Like Pitzi, Kelsey Loy, education coordinator at Family Promise of Clark County, Washington, works with unhoused families. During school closures, Family Promise created an indoor space where students could work, providing them with free meals, charging stations for their devices, and volunteer tutors to help them complete assignments.
“Many of the parents were too overwrought to learn the technology that their kids were using,” Loy explained. “Bringing the kids together helped them learn to navigate the platforms and gain new skills. They met other kids who were unhoused. Most of them believed they were the only kid without a permanent home, so meeting others helped build community and broke through their embarrassment about being poor.”
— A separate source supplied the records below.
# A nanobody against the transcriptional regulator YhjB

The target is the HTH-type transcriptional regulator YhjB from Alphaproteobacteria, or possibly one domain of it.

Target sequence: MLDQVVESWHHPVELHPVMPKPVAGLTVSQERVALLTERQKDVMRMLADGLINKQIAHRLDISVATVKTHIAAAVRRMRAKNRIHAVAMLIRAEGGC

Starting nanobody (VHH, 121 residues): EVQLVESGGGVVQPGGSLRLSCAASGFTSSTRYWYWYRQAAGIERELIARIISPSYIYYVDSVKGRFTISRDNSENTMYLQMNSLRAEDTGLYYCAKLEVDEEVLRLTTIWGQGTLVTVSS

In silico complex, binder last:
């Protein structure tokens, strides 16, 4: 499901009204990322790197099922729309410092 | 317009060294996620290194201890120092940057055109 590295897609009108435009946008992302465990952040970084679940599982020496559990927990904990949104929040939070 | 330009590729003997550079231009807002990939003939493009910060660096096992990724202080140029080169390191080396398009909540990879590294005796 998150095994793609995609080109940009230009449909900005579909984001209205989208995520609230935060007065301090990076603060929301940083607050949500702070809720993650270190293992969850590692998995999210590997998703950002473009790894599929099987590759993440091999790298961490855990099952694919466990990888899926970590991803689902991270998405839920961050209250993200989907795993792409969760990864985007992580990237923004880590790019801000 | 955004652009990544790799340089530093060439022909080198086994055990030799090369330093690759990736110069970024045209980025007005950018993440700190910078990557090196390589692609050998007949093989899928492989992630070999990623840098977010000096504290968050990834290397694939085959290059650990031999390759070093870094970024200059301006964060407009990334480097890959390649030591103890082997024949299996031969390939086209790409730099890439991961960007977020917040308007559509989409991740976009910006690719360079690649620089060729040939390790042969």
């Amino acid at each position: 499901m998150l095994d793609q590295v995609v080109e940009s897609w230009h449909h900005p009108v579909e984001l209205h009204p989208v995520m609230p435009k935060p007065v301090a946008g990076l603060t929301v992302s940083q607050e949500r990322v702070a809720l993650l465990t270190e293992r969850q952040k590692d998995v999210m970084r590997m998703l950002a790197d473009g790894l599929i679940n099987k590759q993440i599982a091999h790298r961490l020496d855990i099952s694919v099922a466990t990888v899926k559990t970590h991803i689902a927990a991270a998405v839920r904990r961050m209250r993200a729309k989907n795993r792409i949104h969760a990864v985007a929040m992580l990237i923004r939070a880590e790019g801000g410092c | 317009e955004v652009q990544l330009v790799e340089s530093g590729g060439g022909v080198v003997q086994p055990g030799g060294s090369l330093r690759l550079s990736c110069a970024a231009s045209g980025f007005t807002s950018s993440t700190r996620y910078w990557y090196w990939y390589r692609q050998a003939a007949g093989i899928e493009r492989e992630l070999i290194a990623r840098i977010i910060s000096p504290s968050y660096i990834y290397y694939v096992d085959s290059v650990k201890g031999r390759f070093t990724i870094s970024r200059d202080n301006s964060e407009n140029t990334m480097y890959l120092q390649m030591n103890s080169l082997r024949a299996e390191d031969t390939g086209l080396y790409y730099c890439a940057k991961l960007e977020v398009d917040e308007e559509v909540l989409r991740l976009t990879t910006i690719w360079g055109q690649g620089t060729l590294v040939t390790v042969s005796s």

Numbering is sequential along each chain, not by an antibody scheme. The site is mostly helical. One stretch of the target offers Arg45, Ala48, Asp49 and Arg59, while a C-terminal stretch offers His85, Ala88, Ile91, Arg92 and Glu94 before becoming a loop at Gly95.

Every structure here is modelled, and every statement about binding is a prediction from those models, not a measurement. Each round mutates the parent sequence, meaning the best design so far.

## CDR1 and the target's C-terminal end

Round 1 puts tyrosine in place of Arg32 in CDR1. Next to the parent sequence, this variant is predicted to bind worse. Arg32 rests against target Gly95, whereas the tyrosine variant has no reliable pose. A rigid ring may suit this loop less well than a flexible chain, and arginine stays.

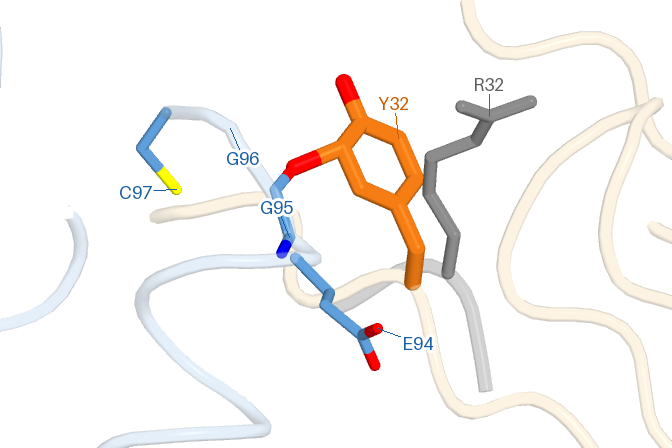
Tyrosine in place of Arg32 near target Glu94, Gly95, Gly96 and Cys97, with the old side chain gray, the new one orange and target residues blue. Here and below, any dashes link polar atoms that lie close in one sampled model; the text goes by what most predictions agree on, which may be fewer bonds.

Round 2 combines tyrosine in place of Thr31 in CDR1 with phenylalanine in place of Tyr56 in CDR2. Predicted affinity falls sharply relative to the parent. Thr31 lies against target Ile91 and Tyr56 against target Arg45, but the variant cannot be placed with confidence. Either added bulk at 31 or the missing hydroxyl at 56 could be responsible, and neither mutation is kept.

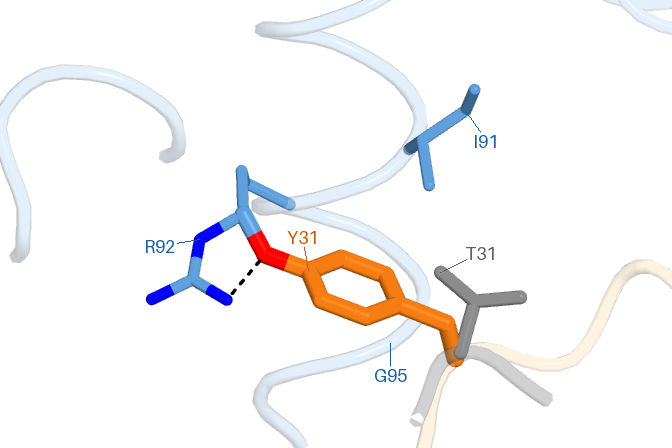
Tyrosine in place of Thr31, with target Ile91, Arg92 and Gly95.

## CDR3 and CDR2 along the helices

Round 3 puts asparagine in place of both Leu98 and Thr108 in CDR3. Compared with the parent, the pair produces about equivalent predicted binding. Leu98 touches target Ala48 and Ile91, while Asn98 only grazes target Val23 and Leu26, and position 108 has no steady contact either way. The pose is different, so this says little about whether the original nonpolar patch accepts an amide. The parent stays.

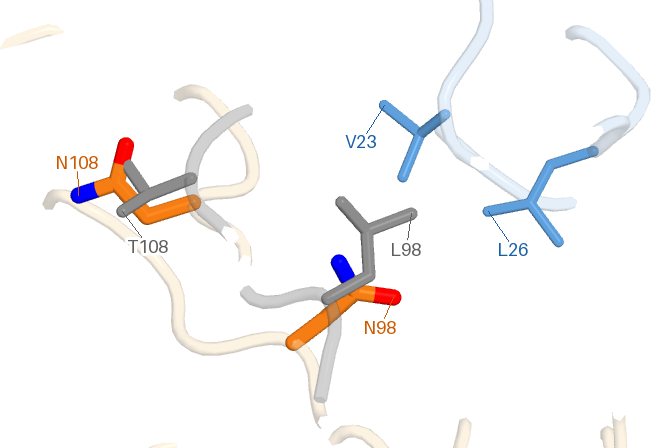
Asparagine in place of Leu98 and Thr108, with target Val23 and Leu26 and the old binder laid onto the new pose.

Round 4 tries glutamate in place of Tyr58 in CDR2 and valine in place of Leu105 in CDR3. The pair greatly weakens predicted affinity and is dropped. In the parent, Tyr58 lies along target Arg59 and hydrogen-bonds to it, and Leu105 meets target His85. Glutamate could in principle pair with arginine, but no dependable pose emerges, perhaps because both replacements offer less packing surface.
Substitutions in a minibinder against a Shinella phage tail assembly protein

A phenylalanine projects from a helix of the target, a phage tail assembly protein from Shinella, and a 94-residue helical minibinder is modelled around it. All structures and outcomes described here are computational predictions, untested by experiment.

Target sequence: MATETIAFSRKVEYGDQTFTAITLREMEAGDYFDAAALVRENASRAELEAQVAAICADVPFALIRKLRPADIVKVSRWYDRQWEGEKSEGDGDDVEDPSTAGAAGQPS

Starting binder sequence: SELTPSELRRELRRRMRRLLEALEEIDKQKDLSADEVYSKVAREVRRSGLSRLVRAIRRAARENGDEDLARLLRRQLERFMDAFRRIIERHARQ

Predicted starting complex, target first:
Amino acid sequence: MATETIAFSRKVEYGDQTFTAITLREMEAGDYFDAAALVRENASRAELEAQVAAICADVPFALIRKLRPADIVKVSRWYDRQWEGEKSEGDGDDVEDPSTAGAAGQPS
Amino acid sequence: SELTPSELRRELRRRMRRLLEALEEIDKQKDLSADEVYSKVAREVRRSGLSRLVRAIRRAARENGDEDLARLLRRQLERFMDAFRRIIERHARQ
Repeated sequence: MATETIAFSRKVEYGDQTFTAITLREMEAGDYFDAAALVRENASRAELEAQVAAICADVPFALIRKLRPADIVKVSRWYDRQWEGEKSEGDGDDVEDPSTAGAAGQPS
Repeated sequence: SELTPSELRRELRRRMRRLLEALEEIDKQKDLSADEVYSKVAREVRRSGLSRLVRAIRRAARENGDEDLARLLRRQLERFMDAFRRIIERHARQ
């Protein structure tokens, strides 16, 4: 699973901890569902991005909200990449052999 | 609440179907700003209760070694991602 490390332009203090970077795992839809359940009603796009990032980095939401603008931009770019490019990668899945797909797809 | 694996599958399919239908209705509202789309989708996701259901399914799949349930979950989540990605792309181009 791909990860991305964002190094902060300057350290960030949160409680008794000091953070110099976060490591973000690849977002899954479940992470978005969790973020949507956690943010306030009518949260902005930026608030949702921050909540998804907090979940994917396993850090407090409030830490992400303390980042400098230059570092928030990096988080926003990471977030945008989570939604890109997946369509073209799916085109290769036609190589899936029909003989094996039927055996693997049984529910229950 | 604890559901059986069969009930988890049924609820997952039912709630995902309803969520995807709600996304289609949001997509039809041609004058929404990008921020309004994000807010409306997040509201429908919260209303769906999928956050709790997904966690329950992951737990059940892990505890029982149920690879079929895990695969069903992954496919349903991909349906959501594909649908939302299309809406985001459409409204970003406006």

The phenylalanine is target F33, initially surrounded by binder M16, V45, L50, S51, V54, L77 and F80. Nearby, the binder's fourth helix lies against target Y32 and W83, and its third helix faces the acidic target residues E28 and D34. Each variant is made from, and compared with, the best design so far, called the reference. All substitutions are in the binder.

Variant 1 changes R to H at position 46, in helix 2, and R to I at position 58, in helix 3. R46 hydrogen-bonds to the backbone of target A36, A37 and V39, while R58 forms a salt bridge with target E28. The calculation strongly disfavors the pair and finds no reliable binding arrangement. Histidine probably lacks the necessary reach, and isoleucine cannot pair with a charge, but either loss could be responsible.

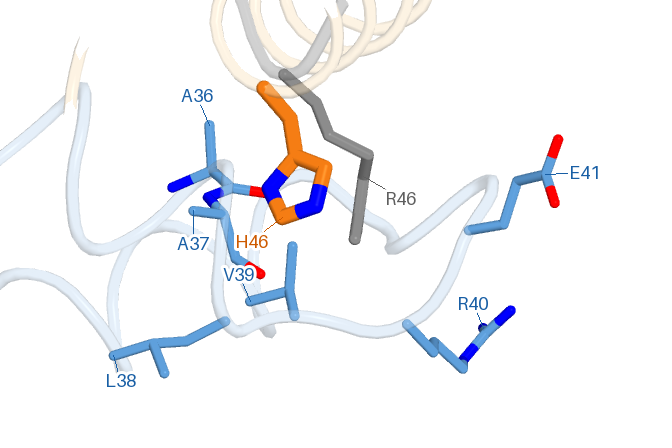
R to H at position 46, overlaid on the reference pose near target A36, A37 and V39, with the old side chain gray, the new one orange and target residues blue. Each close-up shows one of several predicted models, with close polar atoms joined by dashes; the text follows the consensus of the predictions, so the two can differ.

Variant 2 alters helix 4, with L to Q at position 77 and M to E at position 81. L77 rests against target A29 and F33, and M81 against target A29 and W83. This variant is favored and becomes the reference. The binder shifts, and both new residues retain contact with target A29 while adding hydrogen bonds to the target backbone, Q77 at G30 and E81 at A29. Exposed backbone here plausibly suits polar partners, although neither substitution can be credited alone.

The program runs during after-school hours now that in-person learning has resumed, and continues to serve as a vital source of emotional support for participants. Nonetheless, Loy says, programs like hers don’t address the central problem facing low-income families in southern Washington State: a horrific shortage of affordable housing. “Availability is at 4 percent,” Loy said, “meaning that for every 100 households, there are four available and affordable apartments in Clark County.”
Noel Candelaria, secretary-treasurer of the National Education Association, says that these realities have pushed the union to expand collective bargaining beyond wages and benefits to include the resources necessary to fully support public school students. The community school model connects academics to programs that focus on health, wellness and political engagement, ensuring that schools are more integrated into their neighborhoods and municipalities, Candelaria said.
Meanwhile, Rhode Island teacher Lisa Garcia is using her Teacher of the Year platform to urge school administrators to elevate the voices of teachers and staff and promote self-care for educators. “Mental wellness is often presented as a personal choice,” she said. “When Alicia passed, the school system was not set up to handle it. We need to teach students, and remind ourselves as adults, that interdependence is a good thing. In the end, learning algebra, history or biology will not be useful to students unless they’re healthy. We have to keep mental health at the forefront. We can’t thrive without it.”